20 Mark Kaiserreich Nach-, bzw. Neuprägungen ???

  • N´Abend,


    es gab zu keiner Zeit OFFIZIELLE Neu- oder Nachprägungen (anders als in Österreich). Von wem auch ??


    Primitive Fälschungen erkennt man - wenn nicht schon bei Gewicht und Abmaßen - sehr oft an der fehlenden Umschrift.


    Bei Schmidt/Hausmann-Fälschungen braucht man schon etwas mehr Erfahrung. Das ist schon mal im emuenzenforum recht ausführlich diskutiert worden. Demnächst soll auch ein Buch zu Münzfälschungen erscheinen.


    Gruß
    cabrito

  • Leider muß man heute bei jeder Münze, die einen gewissen Wert darstellt, davon ausgehen, daß sie gefälscht sein könnte. Mittlerweile werden schon Silbermünzen aus der Weimarer Republik gefälscht! Bei den geringen Lohnkosten in Bulgarien oder Rumänien ist selbst im mittleren Preissegment ein lohnendes Geschäft.
    Noch schlimmer ist es bei asiatischen Münzen.

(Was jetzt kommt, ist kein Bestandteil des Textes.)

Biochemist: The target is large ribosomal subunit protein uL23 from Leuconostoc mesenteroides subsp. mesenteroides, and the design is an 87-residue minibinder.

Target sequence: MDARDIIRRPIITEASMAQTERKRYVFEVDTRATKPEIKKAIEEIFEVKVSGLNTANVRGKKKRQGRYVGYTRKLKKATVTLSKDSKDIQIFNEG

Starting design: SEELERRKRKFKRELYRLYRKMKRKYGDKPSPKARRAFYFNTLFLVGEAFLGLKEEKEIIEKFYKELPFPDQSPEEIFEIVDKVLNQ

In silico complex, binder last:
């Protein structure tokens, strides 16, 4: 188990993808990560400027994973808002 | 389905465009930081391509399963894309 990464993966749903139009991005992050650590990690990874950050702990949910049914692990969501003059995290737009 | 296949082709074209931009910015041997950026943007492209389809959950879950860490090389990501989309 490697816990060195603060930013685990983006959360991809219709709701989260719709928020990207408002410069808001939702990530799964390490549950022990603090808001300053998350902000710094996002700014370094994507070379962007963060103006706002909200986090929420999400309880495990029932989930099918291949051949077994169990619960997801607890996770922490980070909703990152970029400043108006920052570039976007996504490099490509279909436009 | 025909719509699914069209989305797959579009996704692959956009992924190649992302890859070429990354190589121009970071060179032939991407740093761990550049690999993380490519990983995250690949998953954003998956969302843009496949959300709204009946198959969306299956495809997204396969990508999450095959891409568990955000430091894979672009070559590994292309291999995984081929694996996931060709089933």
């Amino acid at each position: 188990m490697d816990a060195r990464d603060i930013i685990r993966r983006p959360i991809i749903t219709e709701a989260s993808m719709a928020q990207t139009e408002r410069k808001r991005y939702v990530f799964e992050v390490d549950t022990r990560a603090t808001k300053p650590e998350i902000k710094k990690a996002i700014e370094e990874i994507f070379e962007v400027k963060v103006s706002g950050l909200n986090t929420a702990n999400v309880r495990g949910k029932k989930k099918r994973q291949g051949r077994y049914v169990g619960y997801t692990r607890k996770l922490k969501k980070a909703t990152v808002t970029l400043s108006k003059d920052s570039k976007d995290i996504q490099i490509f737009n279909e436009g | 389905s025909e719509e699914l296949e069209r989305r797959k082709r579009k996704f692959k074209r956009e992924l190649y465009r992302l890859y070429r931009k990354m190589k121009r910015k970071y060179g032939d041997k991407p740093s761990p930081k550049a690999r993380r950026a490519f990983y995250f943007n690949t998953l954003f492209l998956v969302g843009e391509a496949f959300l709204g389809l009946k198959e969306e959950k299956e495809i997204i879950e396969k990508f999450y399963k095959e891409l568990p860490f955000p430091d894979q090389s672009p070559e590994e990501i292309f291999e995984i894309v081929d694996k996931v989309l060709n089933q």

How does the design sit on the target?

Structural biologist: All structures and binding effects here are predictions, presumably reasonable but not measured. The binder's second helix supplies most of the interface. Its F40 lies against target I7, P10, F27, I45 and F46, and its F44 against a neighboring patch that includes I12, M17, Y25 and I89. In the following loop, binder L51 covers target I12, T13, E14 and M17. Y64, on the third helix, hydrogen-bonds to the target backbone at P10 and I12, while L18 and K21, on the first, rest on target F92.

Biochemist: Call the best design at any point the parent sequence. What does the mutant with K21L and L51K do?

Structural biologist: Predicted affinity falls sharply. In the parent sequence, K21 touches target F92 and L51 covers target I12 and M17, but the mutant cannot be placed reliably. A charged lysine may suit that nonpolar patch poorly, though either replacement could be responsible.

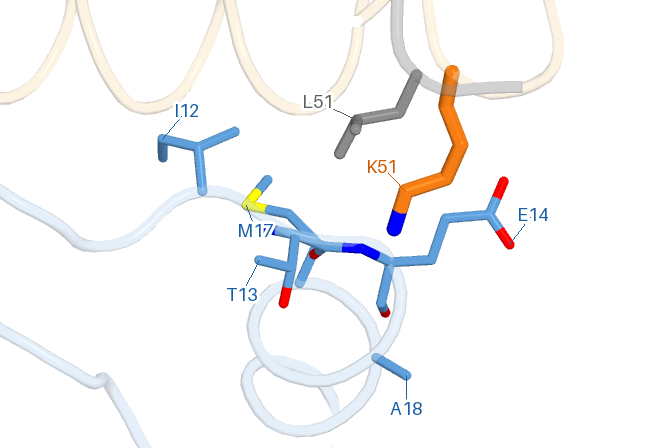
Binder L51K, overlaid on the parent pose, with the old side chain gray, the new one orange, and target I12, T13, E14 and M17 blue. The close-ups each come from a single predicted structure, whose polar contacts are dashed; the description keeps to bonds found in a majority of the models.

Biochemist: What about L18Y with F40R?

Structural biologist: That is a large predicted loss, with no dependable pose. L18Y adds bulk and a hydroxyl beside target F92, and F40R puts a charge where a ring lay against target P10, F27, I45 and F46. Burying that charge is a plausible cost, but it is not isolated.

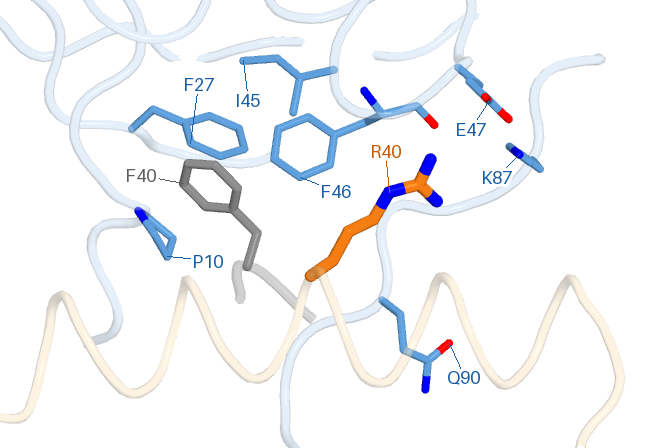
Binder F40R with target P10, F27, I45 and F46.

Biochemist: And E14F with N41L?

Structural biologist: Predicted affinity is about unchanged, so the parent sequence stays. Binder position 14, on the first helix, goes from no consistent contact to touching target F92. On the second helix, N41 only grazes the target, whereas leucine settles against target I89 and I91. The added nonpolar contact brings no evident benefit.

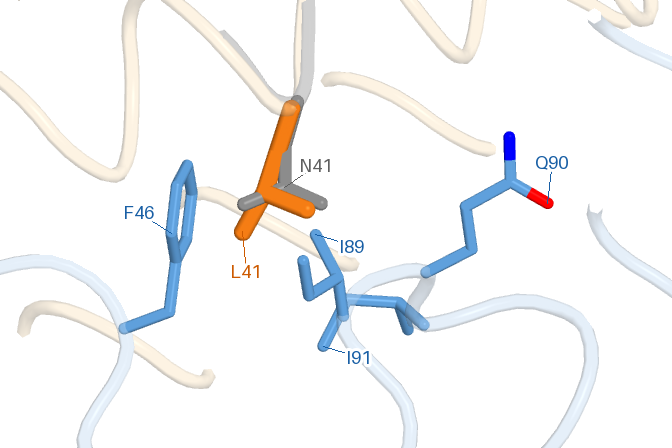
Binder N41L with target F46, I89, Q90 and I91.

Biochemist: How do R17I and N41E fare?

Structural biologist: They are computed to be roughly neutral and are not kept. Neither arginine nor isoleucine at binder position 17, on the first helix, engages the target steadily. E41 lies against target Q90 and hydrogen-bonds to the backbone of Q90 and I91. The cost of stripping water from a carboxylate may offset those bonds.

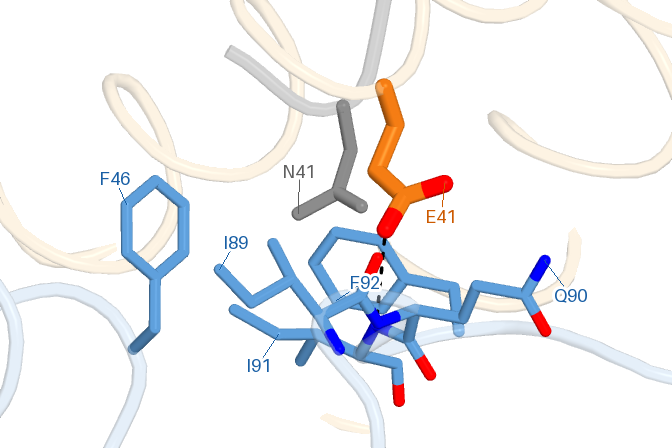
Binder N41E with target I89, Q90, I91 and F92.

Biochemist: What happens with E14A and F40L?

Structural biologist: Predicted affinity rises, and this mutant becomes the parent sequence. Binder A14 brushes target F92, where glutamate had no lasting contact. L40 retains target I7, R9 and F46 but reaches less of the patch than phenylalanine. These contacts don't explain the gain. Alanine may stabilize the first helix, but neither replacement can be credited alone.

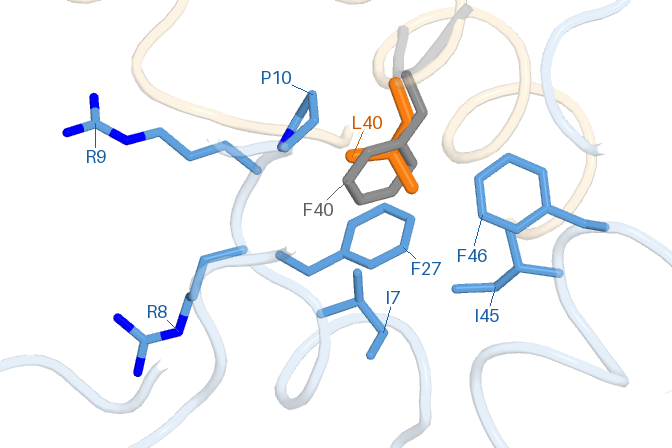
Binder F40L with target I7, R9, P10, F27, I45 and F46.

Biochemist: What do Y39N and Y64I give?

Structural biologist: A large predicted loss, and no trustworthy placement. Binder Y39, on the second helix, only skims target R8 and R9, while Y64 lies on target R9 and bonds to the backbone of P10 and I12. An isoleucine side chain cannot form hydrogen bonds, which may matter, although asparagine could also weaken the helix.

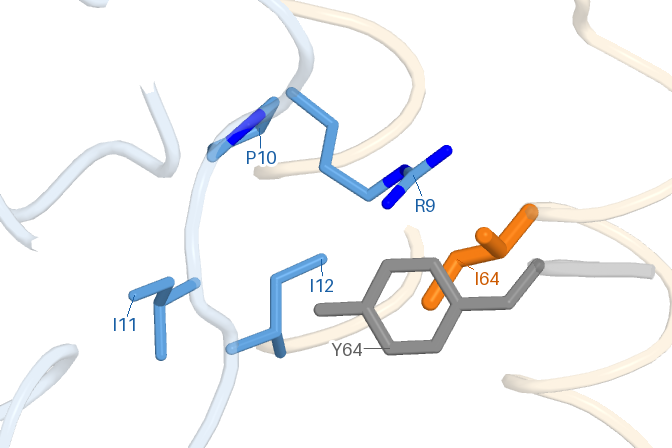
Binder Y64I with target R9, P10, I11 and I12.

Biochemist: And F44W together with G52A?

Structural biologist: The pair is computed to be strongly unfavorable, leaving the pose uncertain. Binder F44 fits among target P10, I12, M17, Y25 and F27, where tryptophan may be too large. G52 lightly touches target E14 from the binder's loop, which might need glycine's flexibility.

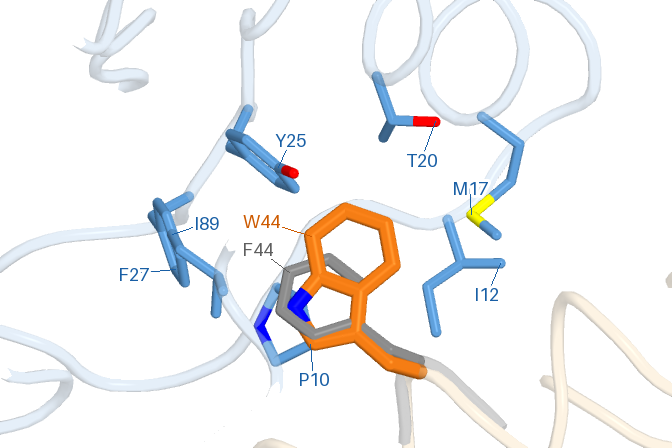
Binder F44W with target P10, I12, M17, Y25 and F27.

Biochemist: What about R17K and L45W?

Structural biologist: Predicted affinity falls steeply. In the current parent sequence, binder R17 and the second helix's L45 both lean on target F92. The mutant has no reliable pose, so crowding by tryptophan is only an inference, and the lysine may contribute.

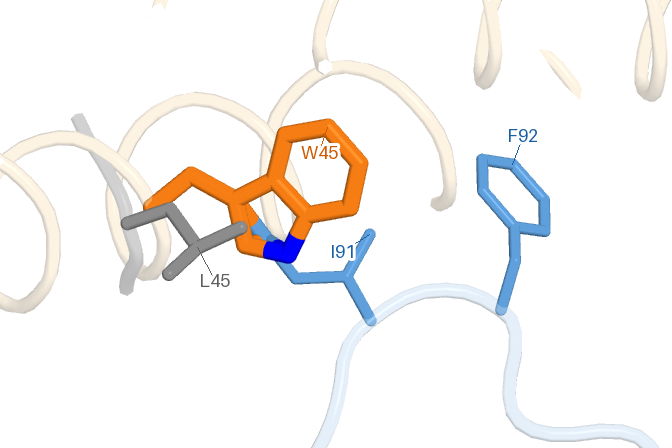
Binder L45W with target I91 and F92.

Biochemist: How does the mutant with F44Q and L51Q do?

Neulich habe ich ein Foto zweier chinesischer Silbermünzen gesehen, die sogar exakt die gleichen Kratzer aufwiesen, dh. die Kratzer des ursprünglichen Originals wurden gleich mitgeprägt! Dann noch husch, husch ein bischen künstliche Patina drauf und ab nach Europa oder in die USA damit.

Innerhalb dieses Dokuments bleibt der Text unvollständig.